## EXERCISE PROMPT
Copy nothing but the lines below, from the one with "Solution: No, expect no" through the one with "Problem: Is this swap", exactly as written; no pictures should appear.

Entries taken from a collection:

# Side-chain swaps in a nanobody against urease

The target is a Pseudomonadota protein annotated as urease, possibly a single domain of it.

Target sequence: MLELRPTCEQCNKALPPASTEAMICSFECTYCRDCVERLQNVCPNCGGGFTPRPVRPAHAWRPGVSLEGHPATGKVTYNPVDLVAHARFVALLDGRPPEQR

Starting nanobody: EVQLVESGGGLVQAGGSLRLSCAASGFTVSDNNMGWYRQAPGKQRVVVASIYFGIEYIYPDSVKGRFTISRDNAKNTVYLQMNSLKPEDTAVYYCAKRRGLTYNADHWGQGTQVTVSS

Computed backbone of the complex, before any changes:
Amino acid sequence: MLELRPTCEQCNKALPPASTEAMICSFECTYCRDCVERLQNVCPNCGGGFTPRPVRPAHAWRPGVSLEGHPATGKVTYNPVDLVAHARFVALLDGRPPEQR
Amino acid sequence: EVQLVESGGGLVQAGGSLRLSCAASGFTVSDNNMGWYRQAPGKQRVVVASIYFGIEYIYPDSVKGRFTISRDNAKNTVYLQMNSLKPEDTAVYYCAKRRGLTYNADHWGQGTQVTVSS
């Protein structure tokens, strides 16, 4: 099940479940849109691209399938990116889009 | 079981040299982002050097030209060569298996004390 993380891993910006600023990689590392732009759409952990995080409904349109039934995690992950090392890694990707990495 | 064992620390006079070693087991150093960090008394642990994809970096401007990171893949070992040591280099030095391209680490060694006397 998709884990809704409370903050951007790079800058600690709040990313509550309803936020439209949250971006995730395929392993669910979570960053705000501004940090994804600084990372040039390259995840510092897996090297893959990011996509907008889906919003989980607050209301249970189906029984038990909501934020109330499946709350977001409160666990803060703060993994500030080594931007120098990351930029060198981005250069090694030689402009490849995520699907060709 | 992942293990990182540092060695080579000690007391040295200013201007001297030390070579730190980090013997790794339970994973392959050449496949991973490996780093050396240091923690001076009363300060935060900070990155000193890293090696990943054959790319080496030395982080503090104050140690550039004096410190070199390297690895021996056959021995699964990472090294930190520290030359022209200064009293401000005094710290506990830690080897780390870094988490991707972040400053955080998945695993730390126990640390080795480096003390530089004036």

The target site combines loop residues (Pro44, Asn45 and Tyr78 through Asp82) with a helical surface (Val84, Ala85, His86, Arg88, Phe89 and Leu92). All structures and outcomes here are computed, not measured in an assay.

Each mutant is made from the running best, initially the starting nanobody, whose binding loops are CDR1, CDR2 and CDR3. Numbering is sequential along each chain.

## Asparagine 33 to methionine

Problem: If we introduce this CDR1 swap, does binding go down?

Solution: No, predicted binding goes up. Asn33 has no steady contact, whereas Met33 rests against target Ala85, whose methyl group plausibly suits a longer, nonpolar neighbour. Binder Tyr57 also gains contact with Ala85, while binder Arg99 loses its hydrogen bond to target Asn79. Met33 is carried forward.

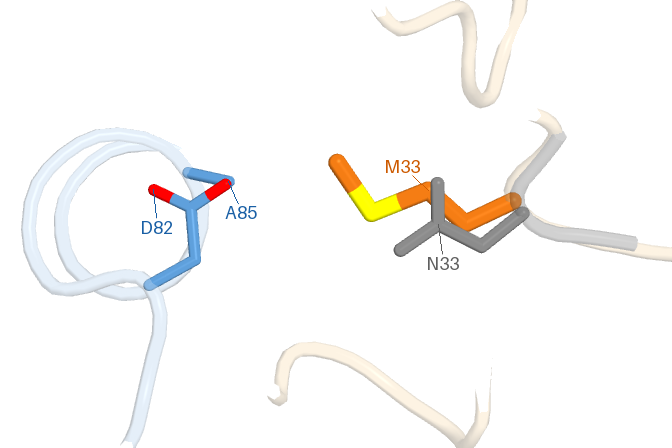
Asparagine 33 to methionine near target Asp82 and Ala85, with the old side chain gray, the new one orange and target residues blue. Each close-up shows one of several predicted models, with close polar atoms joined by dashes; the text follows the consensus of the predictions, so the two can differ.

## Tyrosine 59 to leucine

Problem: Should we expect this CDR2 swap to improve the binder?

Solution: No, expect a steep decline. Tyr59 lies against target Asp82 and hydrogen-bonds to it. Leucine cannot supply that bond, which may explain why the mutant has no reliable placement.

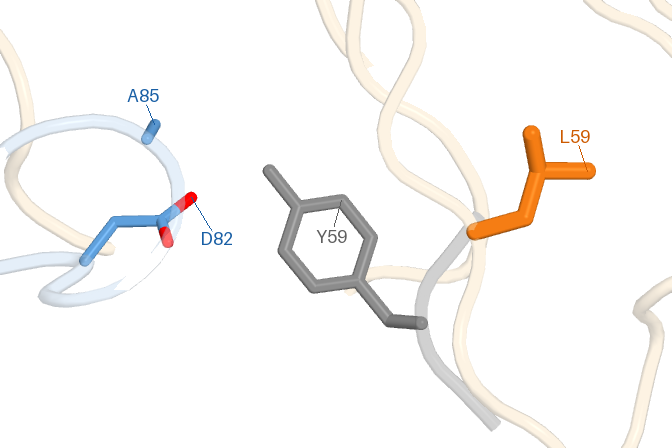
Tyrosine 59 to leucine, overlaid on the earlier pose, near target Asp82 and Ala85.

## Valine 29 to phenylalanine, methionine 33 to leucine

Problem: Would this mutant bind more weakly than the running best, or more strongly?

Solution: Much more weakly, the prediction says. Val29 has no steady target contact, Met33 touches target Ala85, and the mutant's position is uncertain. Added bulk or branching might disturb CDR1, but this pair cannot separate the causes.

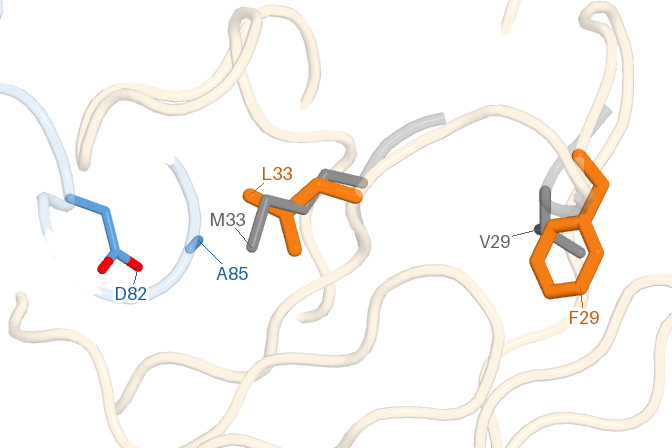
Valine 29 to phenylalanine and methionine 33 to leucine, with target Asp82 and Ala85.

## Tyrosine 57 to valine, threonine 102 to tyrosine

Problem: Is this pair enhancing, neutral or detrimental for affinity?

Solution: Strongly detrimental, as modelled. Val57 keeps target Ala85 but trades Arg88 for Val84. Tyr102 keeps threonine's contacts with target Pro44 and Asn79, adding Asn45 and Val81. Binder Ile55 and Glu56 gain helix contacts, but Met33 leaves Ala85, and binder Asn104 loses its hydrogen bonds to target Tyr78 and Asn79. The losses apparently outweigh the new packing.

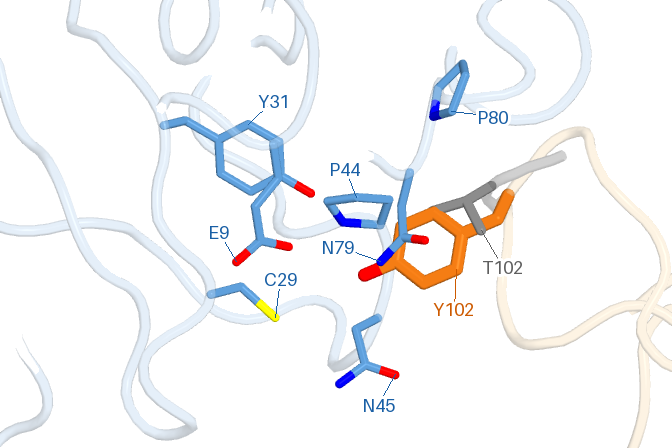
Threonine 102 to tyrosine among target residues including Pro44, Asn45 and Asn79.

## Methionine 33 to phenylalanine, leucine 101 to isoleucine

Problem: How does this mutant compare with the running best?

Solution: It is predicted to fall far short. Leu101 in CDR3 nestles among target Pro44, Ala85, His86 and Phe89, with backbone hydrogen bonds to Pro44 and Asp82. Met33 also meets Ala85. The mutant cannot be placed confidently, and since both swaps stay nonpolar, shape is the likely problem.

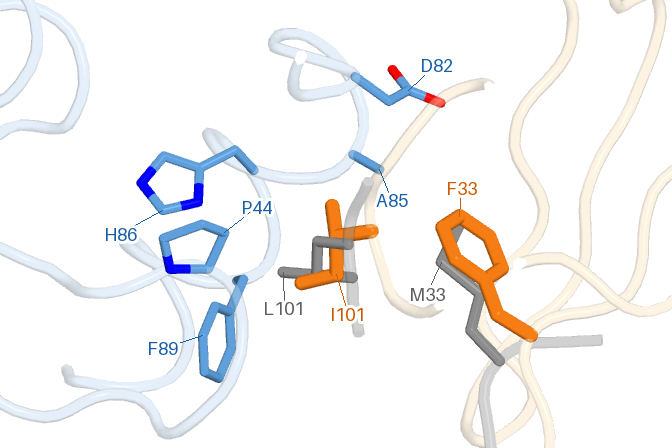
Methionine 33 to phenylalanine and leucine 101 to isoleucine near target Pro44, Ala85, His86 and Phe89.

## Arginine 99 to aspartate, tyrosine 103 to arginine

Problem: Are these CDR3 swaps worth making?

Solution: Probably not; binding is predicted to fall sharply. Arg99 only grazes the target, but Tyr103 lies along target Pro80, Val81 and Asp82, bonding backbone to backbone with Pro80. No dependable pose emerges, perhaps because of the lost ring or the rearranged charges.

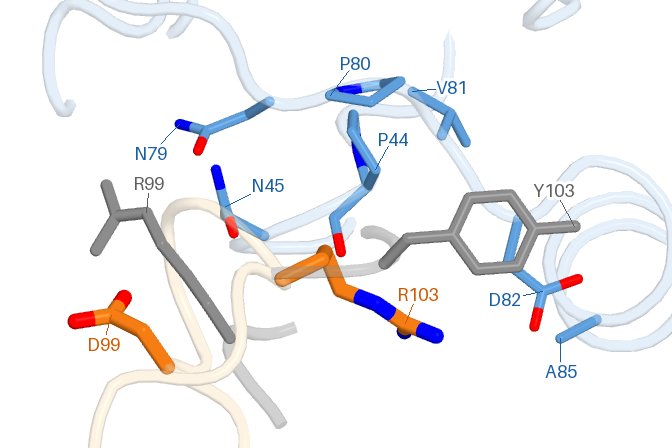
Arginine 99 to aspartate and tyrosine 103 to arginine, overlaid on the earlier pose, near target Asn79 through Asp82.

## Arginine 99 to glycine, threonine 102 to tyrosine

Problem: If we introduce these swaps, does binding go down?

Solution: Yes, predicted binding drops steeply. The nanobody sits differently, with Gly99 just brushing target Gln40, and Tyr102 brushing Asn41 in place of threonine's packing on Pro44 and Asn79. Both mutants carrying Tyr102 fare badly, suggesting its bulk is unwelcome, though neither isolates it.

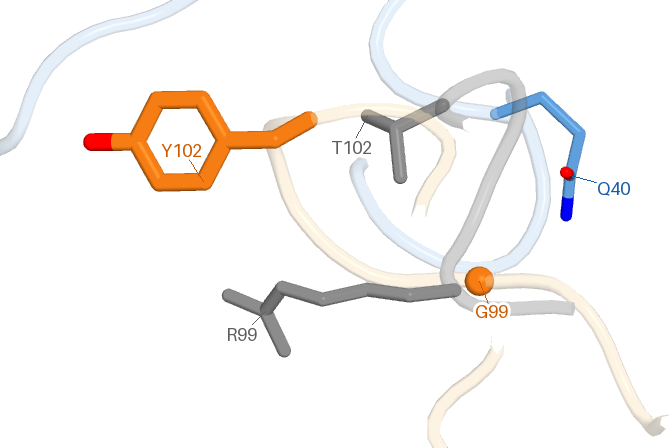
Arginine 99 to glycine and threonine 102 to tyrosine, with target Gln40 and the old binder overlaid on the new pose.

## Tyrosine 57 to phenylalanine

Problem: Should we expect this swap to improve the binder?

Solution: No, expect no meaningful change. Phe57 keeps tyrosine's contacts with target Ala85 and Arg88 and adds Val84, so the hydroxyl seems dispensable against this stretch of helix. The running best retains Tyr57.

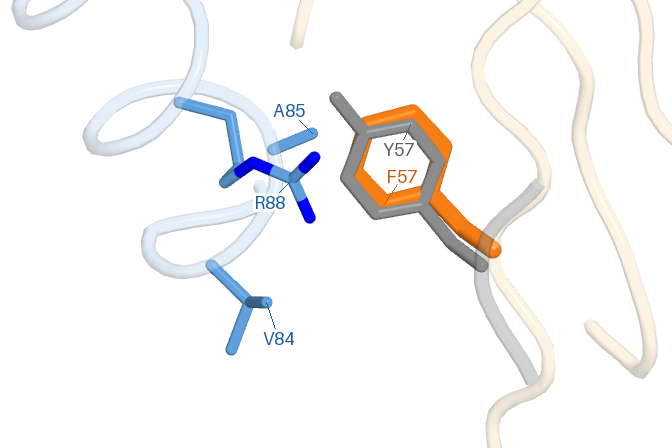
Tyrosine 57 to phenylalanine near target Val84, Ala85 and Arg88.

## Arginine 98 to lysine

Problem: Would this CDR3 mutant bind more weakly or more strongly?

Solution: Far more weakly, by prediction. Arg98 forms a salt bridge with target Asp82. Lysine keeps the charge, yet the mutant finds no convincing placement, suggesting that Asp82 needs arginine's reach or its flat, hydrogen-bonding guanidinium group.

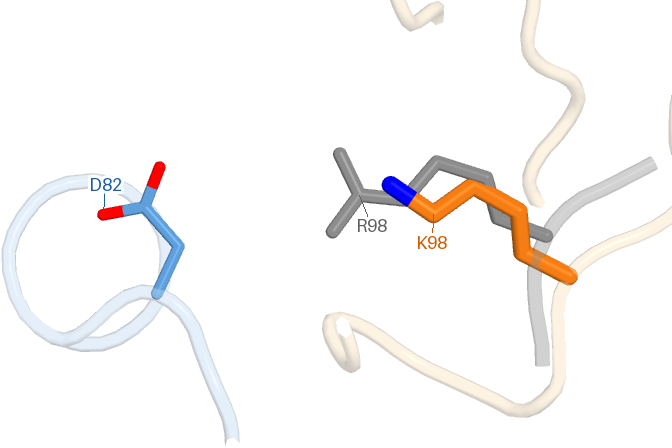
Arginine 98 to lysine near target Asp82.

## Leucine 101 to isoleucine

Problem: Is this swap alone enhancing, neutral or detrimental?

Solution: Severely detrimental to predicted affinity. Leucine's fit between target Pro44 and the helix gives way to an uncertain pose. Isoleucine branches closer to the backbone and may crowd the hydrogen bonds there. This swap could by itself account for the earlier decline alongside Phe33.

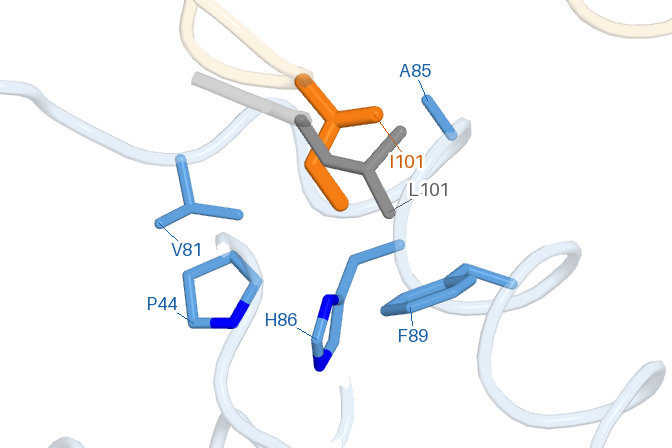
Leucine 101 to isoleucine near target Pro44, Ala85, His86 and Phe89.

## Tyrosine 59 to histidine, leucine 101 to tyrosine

## PROBLEM SOLUTION
Solution: No, expect no meaningful change. Phe57 keeps tyrosine's contacts with target Ala85 and Arg88 and adds Val84, so the hydroxyl seems dispensable against this stretch of helix. The running best retains Tyr57.

Tyrosine 57 to phenylalanine near target Val84, Ala85 and Arg88.

## Arginine 98 to lysine

Problem: Would this CDR3 mutant bind more weakly or more strongly?

Solution: Far more weakly, by prediction. Arg98 forms a salt bridge with target Asp82. Lysine keeps the charge, yet the mutant finds no convincing placement, suggesting that Asp82 needs arginine's reach or its flat, hydrogen-bonding guanidinium group.

Arginine 98 to lysine near target Asp82.

## Leucine 101 to isoleucine

Problem: Is this swap alone enhancing, neutral or detrimental?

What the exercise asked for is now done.